ニューヨーク旅行記
〜メトロポリタン・ミュージアム編・2〜 



<11/3・午前>

 最初に見た絵を忘れてしまいそうになるほど、次々に登場する名だたる画家達の絵を目にしながら歩き続けていると、突然ロダンの彫刻が現れました。いつの間にやら「19世紀ヨーロッパ絵画・彫刻」エリアに足を踏み入れたようです。

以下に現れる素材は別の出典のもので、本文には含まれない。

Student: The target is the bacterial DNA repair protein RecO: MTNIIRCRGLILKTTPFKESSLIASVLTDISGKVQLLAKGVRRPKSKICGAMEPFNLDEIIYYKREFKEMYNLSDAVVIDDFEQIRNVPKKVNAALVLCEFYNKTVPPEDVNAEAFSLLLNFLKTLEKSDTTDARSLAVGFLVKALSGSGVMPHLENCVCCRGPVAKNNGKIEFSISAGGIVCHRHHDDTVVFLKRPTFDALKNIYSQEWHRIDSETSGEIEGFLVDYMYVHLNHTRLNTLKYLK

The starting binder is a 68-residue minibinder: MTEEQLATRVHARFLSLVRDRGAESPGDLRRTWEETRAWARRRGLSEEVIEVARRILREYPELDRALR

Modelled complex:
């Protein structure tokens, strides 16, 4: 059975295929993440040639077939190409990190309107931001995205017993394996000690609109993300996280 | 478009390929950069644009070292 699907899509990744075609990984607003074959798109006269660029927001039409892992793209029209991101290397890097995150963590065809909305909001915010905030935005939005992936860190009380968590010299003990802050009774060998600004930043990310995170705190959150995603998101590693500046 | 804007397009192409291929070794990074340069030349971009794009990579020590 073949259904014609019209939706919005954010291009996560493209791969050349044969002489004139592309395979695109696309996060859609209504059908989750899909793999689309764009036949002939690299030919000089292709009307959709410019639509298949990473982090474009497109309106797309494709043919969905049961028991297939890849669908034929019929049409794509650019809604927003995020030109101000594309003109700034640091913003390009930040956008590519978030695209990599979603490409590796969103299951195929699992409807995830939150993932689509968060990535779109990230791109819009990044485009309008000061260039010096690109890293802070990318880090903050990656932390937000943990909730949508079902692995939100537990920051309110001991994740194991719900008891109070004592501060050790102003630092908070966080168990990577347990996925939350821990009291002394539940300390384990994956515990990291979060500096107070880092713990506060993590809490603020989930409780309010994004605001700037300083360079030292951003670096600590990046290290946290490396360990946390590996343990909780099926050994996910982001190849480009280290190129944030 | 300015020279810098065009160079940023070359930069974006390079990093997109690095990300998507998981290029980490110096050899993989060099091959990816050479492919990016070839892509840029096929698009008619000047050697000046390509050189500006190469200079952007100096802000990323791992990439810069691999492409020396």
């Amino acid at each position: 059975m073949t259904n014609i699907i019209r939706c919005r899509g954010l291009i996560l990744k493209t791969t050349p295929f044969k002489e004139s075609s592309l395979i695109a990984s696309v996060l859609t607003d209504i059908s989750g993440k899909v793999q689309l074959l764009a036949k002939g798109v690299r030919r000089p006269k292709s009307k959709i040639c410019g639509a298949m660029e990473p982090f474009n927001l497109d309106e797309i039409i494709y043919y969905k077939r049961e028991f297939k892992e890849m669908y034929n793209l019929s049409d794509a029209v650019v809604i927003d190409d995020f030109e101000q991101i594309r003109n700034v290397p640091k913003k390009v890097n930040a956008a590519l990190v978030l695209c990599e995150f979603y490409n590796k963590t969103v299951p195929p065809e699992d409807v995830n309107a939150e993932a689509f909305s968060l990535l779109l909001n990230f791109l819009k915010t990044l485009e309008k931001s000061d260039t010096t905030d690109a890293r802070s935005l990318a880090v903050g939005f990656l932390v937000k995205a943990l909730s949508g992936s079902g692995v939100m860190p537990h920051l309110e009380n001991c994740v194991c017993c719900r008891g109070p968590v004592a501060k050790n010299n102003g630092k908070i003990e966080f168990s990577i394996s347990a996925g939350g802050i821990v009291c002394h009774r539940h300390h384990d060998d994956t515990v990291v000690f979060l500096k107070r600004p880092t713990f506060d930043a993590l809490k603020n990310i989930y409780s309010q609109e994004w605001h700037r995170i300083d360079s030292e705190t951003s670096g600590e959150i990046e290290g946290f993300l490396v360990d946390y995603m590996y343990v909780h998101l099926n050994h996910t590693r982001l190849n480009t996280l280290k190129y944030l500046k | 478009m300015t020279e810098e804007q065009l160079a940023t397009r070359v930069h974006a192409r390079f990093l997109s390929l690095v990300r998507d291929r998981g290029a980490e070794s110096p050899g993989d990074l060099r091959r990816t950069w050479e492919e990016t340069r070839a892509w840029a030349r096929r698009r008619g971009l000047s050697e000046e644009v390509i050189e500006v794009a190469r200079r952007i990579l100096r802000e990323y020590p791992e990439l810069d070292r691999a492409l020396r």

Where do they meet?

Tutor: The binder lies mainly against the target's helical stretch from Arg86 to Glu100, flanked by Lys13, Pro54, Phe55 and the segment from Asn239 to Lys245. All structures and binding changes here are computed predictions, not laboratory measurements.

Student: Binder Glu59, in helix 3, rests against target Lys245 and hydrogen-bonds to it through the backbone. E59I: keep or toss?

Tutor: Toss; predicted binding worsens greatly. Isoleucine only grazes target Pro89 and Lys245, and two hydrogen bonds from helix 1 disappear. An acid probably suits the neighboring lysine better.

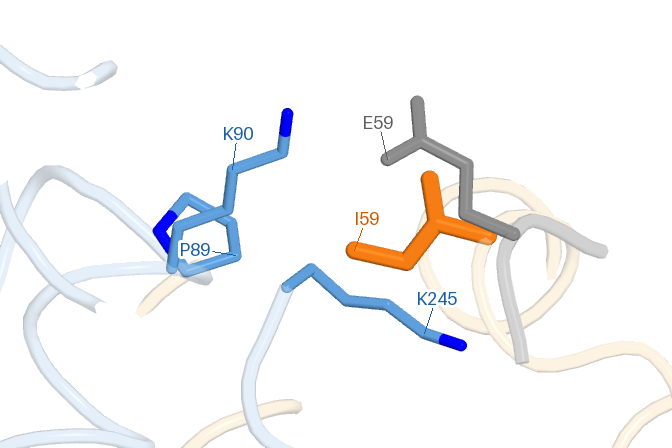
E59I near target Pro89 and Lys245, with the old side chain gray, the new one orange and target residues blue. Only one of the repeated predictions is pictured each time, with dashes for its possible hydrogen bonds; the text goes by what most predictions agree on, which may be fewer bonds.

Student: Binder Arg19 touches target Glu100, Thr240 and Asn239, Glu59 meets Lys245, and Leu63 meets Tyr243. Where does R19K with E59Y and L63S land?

 急に現れた彫刻、そして急に現れた子供たち。小学校低学年ぐらいに見える地元の小学生達が、画用紙を持って彫刻や絵画の前に陣取り、思い思いの絵を描いています。まあ、なんて贅沢な!そして何と幸せな子供たちなのでしょう!ヨーロッパでも何度も感じた事ですが、こんなに小さな頃から人類の宝物に囲まれ、慣れ親しんで育って行くのです。
 白い紙にクレヨンで思い思いに描かれた絵。思わずどんな絵なのか興味が沸き、上からそれとなく覗き込んでしまいます。あはは。自由で楽しい。思い思いの色で、友達とぺちゃくちゃしゃべりながら、楽しげに、時には面倒くさそうに手を動かしています。
 東京上野の西洋美術館でロダンの彫刻には慣れ親しみすぎた私の目には、子供たちの姿の方がとても新鮮に見えてしまいました。

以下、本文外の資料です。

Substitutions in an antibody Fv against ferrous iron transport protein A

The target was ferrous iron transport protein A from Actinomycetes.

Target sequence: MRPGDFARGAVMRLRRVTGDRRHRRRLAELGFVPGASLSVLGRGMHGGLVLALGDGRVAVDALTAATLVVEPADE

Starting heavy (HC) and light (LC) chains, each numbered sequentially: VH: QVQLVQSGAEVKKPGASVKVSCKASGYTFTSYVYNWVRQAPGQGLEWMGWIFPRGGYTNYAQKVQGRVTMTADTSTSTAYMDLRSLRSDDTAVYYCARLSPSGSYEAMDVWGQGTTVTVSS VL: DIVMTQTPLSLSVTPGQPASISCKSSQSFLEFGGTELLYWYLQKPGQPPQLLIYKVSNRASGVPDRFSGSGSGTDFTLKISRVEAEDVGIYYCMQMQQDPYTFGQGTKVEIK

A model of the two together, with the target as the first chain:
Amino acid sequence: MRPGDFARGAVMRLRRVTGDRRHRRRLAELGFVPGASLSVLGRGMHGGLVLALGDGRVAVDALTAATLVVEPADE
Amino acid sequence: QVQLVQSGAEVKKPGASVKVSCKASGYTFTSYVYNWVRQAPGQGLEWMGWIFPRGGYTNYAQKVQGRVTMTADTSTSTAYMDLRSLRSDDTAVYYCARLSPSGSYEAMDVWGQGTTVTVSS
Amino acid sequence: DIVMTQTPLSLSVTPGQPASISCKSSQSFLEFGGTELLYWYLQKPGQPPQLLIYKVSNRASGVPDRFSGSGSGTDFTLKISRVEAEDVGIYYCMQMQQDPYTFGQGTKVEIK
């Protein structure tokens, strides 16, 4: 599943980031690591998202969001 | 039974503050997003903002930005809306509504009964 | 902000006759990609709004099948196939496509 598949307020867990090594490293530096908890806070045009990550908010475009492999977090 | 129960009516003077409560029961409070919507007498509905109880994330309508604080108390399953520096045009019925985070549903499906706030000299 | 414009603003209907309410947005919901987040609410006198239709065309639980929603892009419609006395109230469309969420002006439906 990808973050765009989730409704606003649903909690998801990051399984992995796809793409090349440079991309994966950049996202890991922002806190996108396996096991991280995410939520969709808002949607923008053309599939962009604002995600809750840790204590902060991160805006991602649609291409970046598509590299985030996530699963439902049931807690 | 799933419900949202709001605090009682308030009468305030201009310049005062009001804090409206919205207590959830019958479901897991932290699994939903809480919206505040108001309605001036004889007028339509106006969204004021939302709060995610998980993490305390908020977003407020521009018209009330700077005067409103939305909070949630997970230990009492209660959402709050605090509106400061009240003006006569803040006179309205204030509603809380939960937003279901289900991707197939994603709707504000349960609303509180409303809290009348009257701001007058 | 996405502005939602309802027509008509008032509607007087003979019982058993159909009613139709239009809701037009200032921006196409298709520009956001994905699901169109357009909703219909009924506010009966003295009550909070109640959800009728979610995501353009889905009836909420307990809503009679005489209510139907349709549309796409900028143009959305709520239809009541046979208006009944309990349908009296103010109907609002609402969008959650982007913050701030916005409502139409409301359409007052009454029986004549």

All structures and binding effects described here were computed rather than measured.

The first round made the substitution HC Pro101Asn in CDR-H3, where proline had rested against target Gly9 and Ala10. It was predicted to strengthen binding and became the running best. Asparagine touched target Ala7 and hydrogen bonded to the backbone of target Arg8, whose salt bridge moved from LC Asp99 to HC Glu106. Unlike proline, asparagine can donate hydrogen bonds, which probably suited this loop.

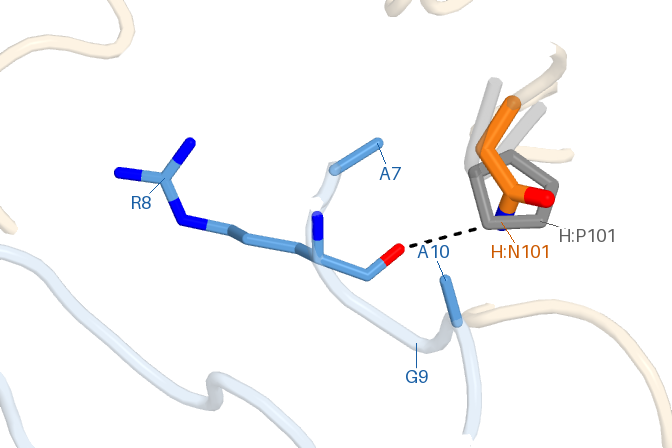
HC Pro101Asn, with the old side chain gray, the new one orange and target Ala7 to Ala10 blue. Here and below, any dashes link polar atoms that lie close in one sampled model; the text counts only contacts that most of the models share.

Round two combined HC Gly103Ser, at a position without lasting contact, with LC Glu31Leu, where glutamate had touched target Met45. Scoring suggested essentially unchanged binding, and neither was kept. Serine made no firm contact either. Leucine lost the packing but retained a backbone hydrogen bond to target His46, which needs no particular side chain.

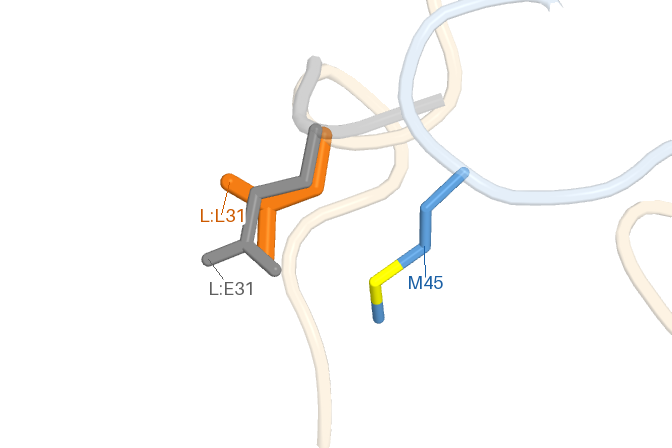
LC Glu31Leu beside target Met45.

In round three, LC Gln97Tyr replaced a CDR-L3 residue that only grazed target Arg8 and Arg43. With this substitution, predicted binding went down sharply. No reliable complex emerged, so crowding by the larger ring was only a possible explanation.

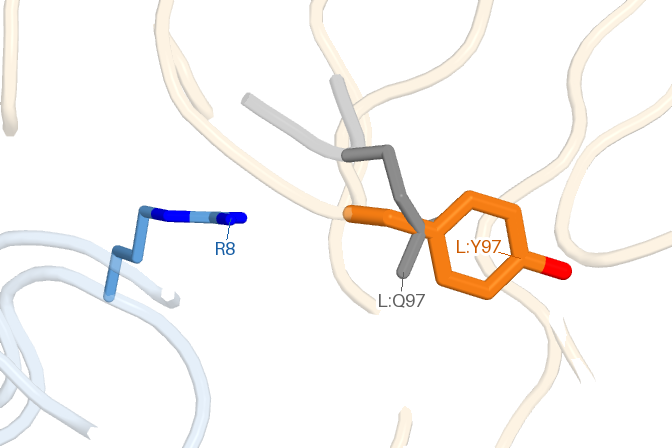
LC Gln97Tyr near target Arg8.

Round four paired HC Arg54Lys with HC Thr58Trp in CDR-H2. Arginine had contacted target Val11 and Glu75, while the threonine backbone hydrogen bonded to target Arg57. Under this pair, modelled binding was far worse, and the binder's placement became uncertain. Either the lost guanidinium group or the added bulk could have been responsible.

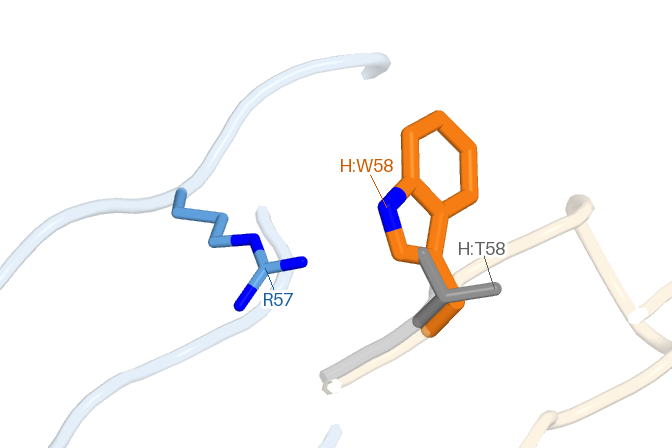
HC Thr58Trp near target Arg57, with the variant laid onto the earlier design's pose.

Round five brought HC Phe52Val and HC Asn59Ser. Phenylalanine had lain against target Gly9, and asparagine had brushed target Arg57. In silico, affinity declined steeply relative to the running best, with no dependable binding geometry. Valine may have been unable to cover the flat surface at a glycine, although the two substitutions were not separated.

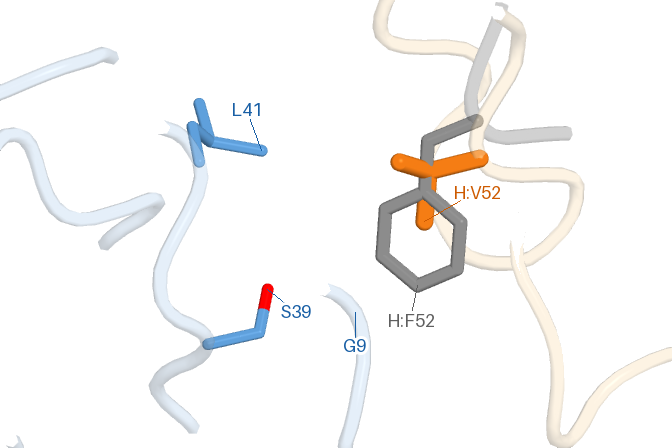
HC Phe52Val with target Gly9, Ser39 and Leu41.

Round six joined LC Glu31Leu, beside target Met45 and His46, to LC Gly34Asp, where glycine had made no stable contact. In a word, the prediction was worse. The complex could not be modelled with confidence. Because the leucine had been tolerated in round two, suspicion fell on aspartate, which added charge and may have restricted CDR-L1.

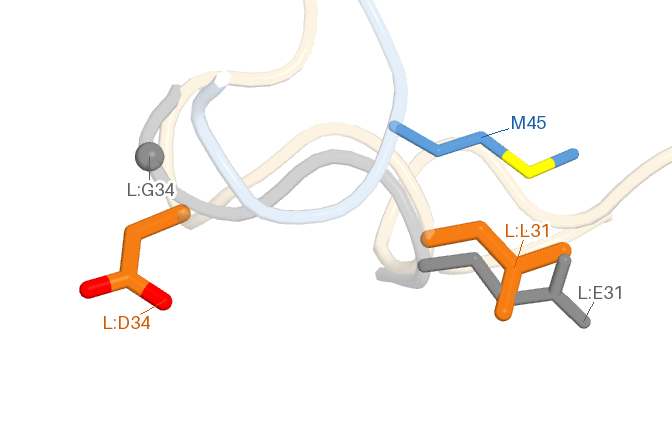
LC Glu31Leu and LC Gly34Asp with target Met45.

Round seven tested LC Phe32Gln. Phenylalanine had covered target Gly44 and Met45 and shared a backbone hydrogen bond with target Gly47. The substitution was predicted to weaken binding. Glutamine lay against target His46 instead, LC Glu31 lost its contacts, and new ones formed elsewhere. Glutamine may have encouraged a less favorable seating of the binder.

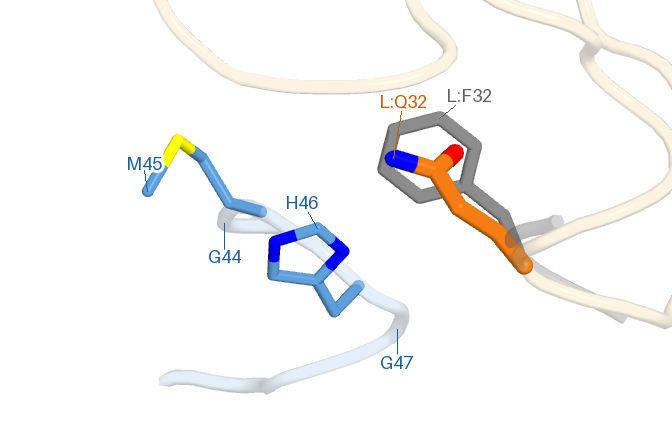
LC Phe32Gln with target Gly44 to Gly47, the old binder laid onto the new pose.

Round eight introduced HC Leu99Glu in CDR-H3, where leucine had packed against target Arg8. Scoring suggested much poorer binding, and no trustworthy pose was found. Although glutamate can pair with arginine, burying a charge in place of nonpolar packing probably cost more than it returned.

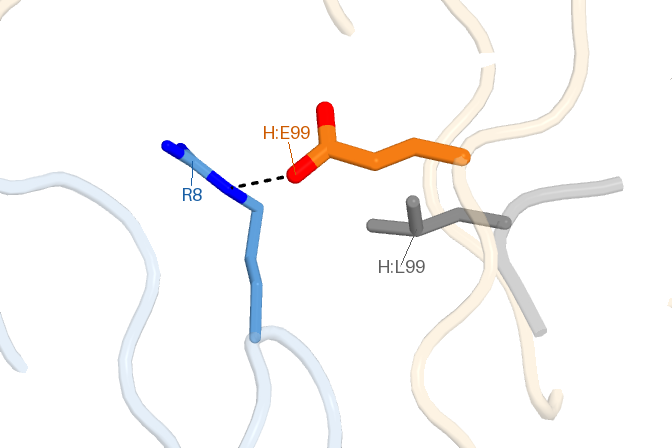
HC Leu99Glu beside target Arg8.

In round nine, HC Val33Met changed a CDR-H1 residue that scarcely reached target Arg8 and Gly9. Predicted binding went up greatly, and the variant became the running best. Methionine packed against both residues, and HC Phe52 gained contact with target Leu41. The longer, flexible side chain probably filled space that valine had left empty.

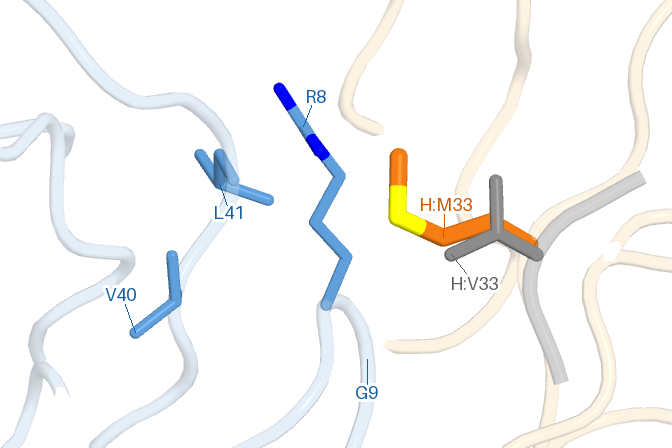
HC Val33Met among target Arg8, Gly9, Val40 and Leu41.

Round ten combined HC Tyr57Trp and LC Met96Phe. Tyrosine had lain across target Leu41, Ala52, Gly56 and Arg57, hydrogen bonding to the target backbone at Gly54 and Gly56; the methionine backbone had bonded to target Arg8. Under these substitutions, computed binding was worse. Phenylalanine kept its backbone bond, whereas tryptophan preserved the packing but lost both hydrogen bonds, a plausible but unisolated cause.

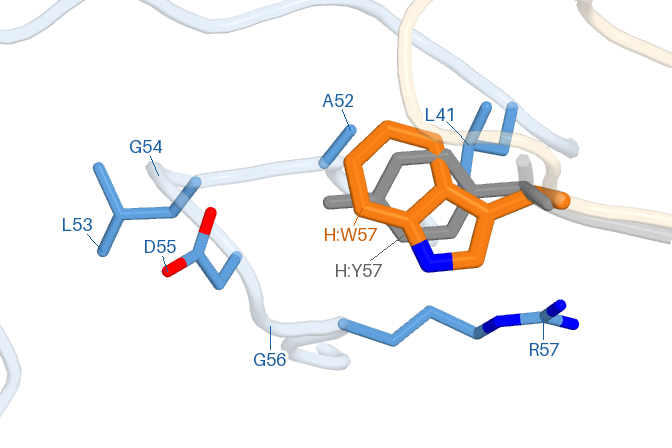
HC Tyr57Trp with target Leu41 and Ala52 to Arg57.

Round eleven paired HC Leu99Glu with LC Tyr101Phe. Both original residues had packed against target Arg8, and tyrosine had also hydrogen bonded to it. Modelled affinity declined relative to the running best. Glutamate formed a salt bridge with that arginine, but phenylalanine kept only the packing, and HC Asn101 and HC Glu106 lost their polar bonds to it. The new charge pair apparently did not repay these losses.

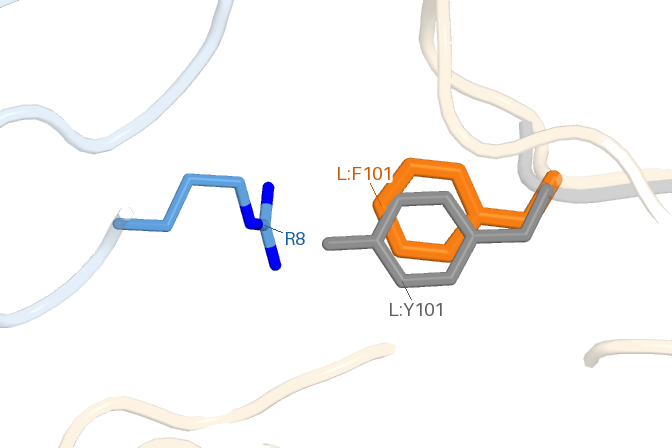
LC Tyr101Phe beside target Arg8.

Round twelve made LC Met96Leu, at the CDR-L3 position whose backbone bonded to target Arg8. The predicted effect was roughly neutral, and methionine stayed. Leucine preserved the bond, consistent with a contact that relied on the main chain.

 彫刻の置かれた通路を横切り、展示室に足を進めます。次に入った部屋は、印象派の部屋でした。まず現れたのはモネ、そしてセザンヌ、ルノアール。いつもの彼らの「色」が並んでいます。
モネは上野の絵の方がいい絵がそろっているなと思い、セザンヌは相変わらず好きになれない質感だと感じ、ルノアールに至っては何を見ても受ける印象はいつも同じ、「珠玉の名曲ピアノアルバム」の表紙だと思ってしまいました(笑)。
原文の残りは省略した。